Continuous time systems are often modeled using discrete time dynamics but this requires a small simulation step to maintain accuracy. In turn, this requires a large planning horizon which leads to computationally demanding planning problems and reduced performance. Previous work in model-free reinforcement learning has partially addressed this issue using action repeats where a policy is learned to determine a discrete action duration. Instead we propose to control the continuous decision timescale directly by using temporally-extended actions and letting the planner treat the duration of the action as an additional optimization variable along with the standard action variables. This additional structure has multiple advantages. It speeds up simulation time of trajectories and, importantly, it allows for deep horizon search in terms of primitive actions while using a shallow search depth in the planner. In addition, in the model-based reinforcement learning (MBRL) setting, it reduces compounding errors from model learning and improves training time for models. We show that this idea is effective and that the range for action durations can be automatically selected using a multi-armed bandit formulation and integrated into the MBRL framework. An extensive experimental evaluation both in planning and in MBRL, shows that our approach yields faster planning, better solutions, and that it enables solutions to problems that are not solved in the standard formulation.

Figures (8)

• Figure 1: $A_{\text{STD}}$ requires a large planning horizon $(D_{\text{STD}} \ge 60)$ to succeed in Mountain Car, but $A_{\text{TE}}$ using $\delta t_{\max}=100$ can work with a small planning horizon $(D_{\text{TE}} \ge 4)$.
• Figure 2: When the number of actions is small (as in a and b), both the agents are able to solve the problem. But when the number of actions increases (c), $A_{\text{TE}}$ is still able to solve the problem while $A_{\text{STD}}$ fails due to large memory requirements. The shape of the curves is an artifact of the action space in this environment. Note that a constant action in acceleration space yields curved paths. The path in (c) is composed of 4 actions of different durations, as marked by the colors.
• Figure 3: Mean and standard deviation of the running averages (window size=10) of scores and number of decisions taken by the agents in classical control and MuJoCo domains across 5 different seeds. Ours(D) selects $\delta t_{\max}$ automatically using the proposed multi-armed bandit framework while Ours(F) uses fixed $\delta t_{\max}$ for every episode.
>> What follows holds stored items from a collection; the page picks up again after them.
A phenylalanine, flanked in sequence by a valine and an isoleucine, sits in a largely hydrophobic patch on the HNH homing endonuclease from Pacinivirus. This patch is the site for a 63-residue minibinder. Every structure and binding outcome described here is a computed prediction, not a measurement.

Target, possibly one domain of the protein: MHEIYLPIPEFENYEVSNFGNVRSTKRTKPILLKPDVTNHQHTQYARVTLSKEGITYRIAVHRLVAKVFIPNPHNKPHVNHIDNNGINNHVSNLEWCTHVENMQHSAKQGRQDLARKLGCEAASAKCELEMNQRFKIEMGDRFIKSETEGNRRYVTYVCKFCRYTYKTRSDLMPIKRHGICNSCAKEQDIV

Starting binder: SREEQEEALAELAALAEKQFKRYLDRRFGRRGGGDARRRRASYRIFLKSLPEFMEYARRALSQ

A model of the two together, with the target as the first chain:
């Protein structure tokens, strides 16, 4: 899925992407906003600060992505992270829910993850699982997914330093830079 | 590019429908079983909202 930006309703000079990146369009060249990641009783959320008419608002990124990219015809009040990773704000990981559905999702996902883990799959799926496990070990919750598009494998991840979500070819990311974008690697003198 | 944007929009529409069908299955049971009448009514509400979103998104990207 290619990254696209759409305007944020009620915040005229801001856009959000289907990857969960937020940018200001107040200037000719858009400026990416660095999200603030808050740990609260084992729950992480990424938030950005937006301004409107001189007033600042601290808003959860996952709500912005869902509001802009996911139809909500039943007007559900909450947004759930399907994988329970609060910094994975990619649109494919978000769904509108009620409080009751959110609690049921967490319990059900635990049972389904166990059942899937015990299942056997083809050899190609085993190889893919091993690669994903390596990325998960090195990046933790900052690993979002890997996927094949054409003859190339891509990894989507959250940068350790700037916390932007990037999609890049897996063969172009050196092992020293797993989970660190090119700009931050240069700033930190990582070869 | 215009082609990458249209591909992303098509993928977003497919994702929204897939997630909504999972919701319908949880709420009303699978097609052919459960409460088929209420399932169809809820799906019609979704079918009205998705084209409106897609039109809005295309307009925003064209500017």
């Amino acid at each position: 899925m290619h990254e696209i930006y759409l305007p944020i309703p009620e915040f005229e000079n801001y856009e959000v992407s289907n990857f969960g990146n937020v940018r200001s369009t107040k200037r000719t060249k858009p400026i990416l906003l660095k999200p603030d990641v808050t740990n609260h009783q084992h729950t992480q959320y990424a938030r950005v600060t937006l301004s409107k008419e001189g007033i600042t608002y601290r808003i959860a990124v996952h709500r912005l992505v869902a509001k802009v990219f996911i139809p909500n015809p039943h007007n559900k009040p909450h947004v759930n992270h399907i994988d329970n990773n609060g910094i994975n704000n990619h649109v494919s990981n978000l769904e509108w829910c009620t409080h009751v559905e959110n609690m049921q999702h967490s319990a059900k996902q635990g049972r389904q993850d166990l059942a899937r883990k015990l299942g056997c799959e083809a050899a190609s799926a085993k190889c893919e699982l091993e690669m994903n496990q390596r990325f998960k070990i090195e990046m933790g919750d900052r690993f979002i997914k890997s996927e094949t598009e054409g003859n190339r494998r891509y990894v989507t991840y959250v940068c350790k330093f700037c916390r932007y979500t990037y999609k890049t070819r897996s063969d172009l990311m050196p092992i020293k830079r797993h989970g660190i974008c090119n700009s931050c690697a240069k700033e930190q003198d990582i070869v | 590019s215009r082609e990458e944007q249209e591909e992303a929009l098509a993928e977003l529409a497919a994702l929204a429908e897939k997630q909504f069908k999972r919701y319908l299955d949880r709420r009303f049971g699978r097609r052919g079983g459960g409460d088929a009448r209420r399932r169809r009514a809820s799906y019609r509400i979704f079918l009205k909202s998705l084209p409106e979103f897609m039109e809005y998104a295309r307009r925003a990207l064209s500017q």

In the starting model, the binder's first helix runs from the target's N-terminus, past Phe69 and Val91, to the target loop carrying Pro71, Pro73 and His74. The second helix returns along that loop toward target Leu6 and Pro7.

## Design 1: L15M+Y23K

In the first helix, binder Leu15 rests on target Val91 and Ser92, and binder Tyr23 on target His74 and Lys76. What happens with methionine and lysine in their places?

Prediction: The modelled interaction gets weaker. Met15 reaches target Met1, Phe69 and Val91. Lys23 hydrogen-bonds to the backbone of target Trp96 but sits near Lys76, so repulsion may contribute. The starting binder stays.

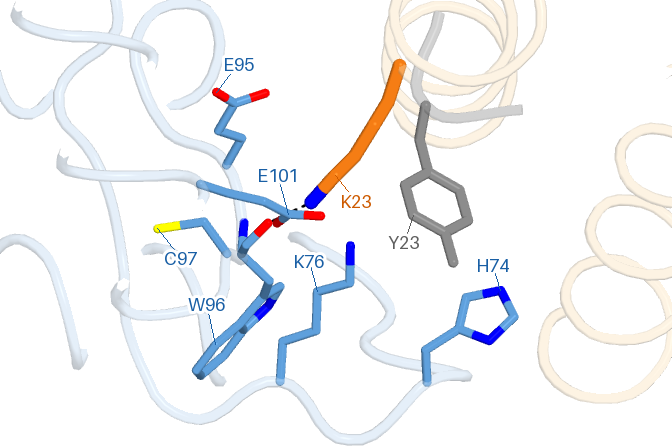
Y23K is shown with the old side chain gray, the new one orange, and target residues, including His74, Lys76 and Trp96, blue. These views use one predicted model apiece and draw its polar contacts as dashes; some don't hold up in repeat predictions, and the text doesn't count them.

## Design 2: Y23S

Using temporally-extended actions results in better performance in many environments while requiring fewer decision points.
• Figure 4: Histogram of action duration in terms of primitive action repeats from the one episode at the end of training for Ant, Half Cheetah, Hopper and Walker. In contrast to using a fixed frame-skip, using temporally-extended actions allows the agent to take actions of varying durations. Numbers in the title indicate the minimum, average and maximum of action repeats taken.
• Figure A1: (a) An example of $A_{\text{TE}}$ solving the cave-mini map $(\gamma_1 = 0.99, \gamma_2 = 1.0, \delta t_{\max}=20)$. (b) An instance of the IPC Multi-hill Mountain Car.